6. The multiparticulate pharmaceutical composition according to claim 5, wherein the water soluble polymer is present in an amount from about 1% to about 30% of the total weight of the coated granules or tablet dosage form.

7. The multiparticulate pharmaceutical composition according to claim 1, wherein said composition contains solifenacin or its salts thereof in an amount from about 1 mg to about 20 mg.

8. The multiparticulate pharmaceutical composition according to claim 1, wherein the composition is an orally disintegrating tablet or powder for oral suspension.

9. A multiparticulate pharmaceutical composition of solifenacin or its salts in particle form comprising:
a) a core comprising solifenacin or its salts thereof, an insolubilizer and one or more pharmaceutically acceptable excipients
b) a middle layer comprising one or more water soluble polymer and is free of polyethylene glycol
c) an outer layer comprising a pH-independent polymer and
d) extra granular excipients to compress the coated granules into a tablet dosage form or for dispensing the coated granules into sachet.

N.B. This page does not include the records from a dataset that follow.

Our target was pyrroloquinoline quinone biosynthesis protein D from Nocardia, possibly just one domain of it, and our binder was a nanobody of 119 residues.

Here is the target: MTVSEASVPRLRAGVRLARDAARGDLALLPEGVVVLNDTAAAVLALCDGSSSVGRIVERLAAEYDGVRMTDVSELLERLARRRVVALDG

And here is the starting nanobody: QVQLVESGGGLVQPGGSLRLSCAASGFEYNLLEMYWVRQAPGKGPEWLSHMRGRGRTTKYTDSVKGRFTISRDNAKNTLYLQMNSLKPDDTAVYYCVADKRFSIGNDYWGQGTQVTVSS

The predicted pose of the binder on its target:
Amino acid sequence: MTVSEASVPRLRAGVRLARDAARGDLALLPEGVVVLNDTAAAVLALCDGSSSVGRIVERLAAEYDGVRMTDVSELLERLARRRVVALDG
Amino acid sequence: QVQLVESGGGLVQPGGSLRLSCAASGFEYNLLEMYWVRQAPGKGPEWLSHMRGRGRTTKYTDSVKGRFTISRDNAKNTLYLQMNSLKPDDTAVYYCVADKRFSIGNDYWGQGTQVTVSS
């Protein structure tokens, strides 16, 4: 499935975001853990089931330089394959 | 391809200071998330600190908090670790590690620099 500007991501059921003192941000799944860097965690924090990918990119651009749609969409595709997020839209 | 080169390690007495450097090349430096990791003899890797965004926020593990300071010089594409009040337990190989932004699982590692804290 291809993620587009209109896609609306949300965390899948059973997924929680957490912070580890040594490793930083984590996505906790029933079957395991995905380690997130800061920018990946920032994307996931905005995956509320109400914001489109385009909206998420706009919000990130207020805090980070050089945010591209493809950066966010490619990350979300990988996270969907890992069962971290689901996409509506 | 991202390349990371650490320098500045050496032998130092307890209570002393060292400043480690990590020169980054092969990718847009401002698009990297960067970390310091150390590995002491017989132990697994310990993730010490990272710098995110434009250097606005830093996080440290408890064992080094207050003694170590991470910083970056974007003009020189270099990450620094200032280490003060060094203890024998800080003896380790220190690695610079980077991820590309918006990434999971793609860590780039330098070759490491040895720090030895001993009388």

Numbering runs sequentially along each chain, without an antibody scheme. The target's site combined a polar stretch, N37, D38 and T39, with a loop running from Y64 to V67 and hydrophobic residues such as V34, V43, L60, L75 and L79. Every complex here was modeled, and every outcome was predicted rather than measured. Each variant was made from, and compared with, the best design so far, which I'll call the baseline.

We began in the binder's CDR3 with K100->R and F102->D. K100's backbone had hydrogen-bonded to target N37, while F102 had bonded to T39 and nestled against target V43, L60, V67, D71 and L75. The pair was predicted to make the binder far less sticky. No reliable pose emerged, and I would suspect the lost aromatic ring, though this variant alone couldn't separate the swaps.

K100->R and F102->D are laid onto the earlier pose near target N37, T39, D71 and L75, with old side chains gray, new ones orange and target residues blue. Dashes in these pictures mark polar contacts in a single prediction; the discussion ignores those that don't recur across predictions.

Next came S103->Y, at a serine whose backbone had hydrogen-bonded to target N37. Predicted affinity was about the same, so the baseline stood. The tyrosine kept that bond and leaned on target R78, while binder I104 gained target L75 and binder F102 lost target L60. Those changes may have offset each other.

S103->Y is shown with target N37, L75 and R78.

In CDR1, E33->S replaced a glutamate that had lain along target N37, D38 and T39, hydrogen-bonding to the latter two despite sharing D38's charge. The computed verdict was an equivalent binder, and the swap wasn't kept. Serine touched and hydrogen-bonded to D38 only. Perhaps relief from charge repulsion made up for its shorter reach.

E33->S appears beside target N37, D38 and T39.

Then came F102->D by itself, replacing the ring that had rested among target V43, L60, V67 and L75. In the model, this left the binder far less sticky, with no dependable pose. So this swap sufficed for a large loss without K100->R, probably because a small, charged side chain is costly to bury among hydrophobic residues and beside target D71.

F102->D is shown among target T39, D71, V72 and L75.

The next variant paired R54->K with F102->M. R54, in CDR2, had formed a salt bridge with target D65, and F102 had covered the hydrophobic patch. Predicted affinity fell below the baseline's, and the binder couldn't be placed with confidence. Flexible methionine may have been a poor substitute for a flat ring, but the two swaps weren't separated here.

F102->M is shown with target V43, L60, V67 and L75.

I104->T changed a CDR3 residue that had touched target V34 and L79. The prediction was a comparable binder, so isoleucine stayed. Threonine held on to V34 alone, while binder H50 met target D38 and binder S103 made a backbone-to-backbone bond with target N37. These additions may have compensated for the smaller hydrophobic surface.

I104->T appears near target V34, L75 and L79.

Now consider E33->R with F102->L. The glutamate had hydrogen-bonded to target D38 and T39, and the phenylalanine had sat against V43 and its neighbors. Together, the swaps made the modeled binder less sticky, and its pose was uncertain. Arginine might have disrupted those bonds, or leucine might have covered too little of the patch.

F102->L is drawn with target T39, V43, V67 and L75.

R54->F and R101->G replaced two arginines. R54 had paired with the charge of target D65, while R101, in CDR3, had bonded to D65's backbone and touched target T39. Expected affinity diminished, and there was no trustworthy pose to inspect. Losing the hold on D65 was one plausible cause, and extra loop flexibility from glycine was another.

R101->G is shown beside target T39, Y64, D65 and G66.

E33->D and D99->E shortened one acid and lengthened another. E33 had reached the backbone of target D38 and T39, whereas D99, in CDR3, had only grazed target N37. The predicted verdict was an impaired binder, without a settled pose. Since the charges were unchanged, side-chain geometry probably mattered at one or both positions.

10. A process for preparing a multiparticulate pharmaceutical composition of solifenacin or its salts thereof according to claim 1 comprises of:
a) coating an inert core with one or more water soluble polymer
b) layering an active layer on the surface of the inert core comprising solifenacin or its salts thereof and one or more water soluble polymer and
c) layering a polymeric layer over the active layer, wherein the polymeric layer comprises of a pH-independent polymer
d) mixing the extra granular excipients with multiparticulates of step (c)
e) compressing the coated granules into a tablet dosage form or dispensing the coated granules into sachet.